Healthcare is not just another business, and what we buy when we buy it is not just another set of services.  Medicine is magic.

This is clearly true, even though free market types (I'm one) want to see it as amenable to normal laws of supply and demand. It’s not that those laws don’t apply to it. They clearly do. It’s just that there are other drives on healthcare consumption far beyond (or beneath) those laws that make it hard to analogize from other businesses.

All these people screaming at healthcare meetings show that. Agree or disagree with their position, they are not just dupes of sinister manipulators. There's more to it than that.  They have visceral reactions to what is being proposed. It doesn’t even matter if they’ve understood the proposed changes—arguably, almost none of us understand any of the plan, we just decide by who is proposing it whether we think it's good or bad—but it’s clear that they are driven to respond, in a way they would not be on other subjects.
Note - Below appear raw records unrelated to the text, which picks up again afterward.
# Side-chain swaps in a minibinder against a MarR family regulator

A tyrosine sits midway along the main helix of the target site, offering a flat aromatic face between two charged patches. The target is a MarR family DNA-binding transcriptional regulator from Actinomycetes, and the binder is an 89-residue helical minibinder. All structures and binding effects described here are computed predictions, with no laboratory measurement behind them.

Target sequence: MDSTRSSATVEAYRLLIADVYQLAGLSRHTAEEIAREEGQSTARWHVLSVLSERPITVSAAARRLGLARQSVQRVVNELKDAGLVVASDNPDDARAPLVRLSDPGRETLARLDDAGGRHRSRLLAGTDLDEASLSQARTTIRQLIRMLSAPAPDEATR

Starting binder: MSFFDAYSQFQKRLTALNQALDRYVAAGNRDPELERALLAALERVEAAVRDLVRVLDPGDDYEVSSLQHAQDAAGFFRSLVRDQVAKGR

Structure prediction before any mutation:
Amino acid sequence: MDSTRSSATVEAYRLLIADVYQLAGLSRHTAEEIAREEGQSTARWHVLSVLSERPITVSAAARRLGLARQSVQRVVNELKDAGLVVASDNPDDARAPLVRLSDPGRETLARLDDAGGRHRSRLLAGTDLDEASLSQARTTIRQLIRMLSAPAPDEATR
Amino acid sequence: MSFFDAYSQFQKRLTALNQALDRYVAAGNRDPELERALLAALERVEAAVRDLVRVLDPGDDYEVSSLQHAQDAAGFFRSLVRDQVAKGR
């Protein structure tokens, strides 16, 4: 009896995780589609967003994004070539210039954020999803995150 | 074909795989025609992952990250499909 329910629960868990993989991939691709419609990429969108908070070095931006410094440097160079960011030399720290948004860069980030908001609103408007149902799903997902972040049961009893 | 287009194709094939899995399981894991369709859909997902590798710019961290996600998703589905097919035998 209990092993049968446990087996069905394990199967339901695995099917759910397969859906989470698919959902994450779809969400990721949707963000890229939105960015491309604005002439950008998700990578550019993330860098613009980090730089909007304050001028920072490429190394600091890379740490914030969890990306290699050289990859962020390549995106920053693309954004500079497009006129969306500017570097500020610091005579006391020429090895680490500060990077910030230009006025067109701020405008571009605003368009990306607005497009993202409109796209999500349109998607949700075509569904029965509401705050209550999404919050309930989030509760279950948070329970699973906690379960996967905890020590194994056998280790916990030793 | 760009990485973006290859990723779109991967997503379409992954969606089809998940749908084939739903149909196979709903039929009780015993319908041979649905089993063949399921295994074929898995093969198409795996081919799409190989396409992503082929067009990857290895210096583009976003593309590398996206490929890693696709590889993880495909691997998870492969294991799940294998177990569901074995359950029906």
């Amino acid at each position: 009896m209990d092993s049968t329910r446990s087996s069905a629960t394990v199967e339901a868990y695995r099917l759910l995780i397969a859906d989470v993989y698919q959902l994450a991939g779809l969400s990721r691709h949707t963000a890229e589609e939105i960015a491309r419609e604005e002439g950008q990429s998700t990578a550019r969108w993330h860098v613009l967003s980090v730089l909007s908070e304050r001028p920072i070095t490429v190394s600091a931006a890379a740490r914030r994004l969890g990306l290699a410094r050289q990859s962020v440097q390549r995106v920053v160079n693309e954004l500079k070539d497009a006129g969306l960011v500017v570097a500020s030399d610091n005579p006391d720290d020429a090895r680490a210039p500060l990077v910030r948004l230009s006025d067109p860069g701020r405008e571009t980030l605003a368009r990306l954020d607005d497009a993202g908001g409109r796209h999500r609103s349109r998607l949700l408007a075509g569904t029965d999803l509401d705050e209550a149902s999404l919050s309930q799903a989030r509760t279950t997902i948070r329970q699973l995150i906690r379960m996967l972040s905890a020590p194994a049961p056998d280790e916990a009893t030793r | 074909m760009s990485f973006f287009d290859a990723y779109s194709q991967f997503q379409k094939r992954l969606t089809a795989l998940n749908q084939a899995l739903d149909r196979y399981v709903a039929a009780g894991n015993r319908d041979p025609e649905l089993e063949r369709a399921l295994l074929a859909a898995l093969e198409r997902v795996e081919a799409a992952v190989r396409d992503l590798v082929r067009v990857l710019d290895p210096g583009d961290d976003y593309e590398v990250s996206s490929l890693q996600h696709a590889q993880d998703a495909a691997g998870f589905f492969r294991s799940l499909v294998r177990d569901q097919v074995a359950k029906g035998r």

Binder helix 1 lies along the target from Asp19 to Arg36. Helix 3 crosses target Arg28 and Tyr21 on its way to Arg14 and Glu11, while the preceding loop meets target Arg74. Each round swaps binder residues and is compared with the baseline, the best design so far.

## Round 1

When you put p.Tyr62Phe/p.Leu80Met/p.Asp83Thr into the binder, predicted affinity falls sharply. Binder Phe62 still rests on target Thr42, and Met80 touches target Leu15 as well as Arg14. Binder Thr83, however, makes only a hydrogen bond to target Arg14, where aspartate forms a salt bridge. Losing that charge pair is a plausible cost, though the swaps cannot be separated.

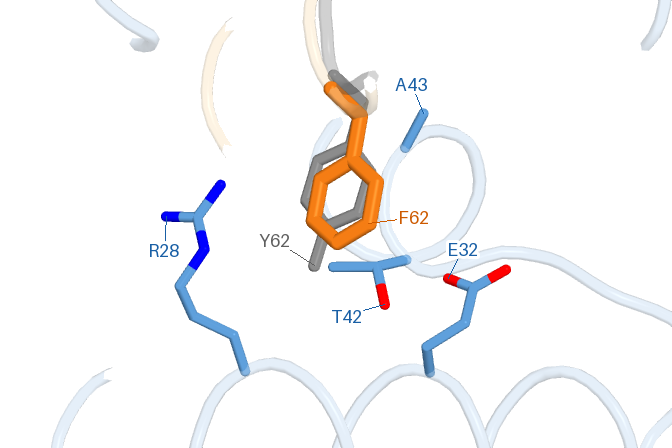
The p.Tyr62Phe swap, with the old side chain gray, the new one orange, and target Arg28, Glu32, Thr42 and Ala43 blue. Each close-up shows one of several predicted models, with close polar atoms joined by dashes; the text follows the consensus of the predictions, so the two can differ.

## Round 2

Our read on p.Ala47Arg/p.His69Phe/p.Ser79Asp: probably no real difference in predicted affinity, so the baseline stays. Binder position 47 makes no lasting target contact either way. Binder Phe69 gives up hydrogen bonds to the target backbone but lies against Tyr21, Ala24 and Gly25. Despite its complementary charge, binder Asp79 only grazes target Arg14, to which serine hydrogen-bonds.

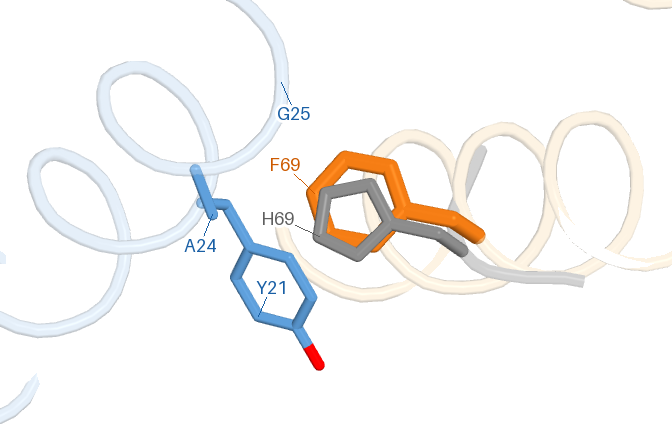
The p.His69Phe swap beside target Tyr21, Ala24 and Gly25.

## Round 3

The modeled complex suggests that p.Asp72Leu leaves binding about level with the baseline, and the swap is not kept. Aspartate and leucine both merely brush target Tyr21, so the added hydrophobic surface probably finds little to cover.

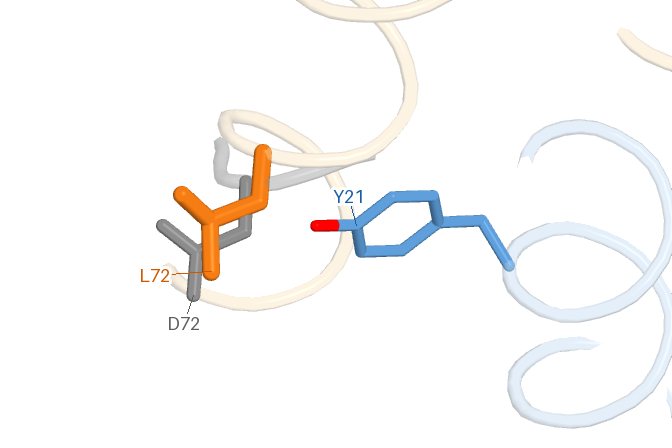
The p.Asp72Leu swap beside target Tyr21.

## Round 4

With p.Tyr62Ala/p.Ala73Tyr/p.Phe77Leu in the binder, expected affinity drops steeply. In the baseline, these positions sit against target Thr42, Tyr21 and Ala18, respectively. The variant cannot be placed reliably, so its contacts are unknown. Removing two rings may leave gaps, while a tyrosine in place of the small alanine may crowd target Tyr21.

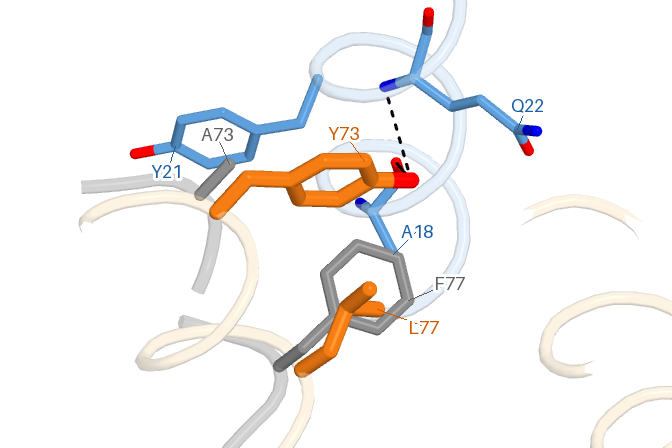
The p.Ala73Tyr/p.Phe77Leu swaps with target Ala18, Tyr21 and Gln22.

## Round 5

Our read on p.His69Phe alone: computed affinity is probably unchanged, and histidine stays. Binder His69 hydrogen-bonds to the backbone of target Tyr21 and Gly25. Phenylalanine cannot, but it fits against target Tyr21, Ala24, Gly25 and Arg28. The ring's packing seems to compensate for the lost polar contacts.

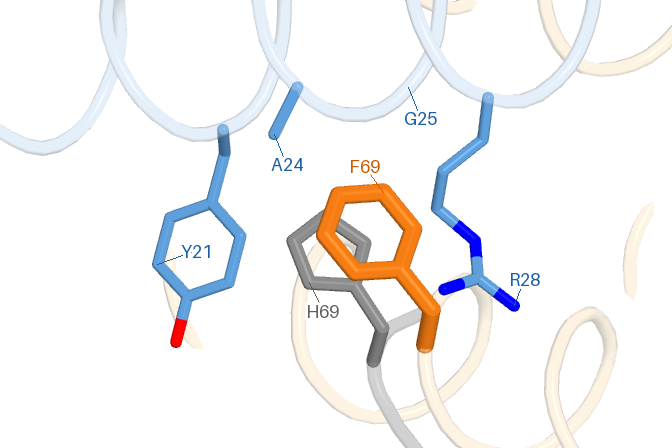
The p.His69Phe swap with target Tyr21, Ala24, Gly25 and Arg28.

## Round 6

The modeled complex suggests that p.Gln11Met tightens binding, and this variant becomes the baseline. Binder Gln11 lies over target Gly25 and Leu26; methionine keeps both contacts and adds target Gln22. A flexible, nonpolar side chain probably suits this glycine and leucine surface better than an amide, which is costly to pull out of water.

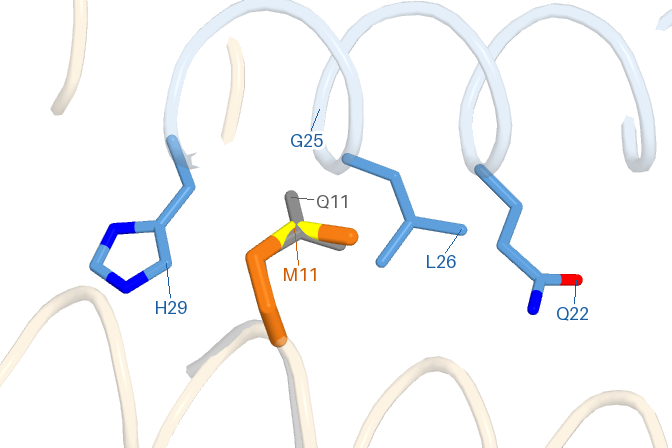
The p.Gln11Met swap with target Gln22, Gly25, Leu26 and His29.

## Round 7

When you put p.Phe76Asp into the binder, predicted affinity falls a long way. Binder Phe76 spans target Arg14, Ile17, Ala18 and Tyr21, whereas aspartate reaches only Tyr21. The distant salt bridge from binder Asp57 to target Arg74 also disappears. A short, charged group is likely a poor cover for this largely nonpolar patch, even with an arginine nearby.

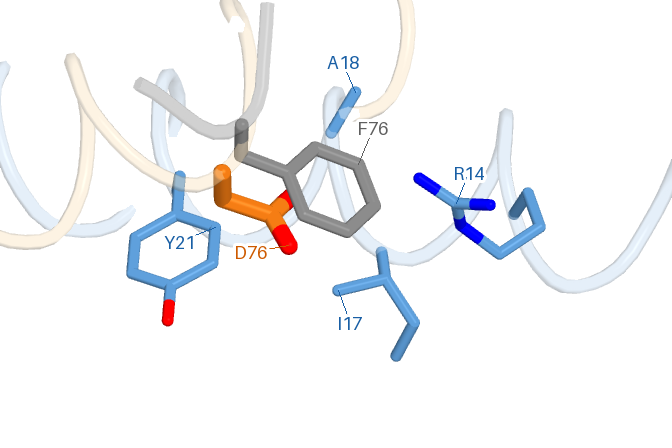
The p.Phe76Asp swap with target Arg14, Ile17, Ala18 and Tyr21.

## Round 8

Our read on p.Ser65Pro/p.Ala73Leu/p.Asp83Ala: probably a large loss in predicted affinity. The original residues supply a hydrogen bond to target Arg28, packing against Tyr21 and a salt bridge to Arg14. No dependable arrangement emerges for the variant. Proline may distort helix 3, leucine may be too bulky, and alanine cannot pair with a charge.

There have always been doctors, and they have always supplied a service to meet a demand. This is true, even though until about 1910 or so, physicians killed more people than they helped. Before the mid-19th century, all they could really do was bleed you, blister you, make you throw up, or give you diarrhea. And, aside from bone-setting and a few crude surgical techniques that probably still killed you as often as they helped you, that was about all they could do for you. None of those "treatments" did a damn bit of good, but they often weakened you or dehydrated you, so you died sooner. And when physicians put you into a hospital, all that did was put you in close contact with people who had diseases even worse than yours.

But people kept paying for medical services, and the wealthy paid more and got physicians with elaborate degrees from Oxford or Paris who knew nothing whatsoever about the human body. So the wealthy died more often from overexcited physician interventions.  And, what’s more, every physician was positive that what he was doing was beneficial.  People wanted to be treated, so physicians existed, were trained, had certifications, etc., showing that economics is often the achievement of irrational goals through rational means.

So there is an emotional substructure to these debates that needs to be recognized. You can talk comparative effectiveness, you can talk procedures that have no positive outcome, you can talk overused imaging equipment...all of it essential to maneuver to improvements in healthcare provision, but it won’t go anywhere unless you realize that healthcare is still, at its root, magic, and doctors are magicians. It just so happens that their magic both works (a topic for another post) and costs an incredible amount of money.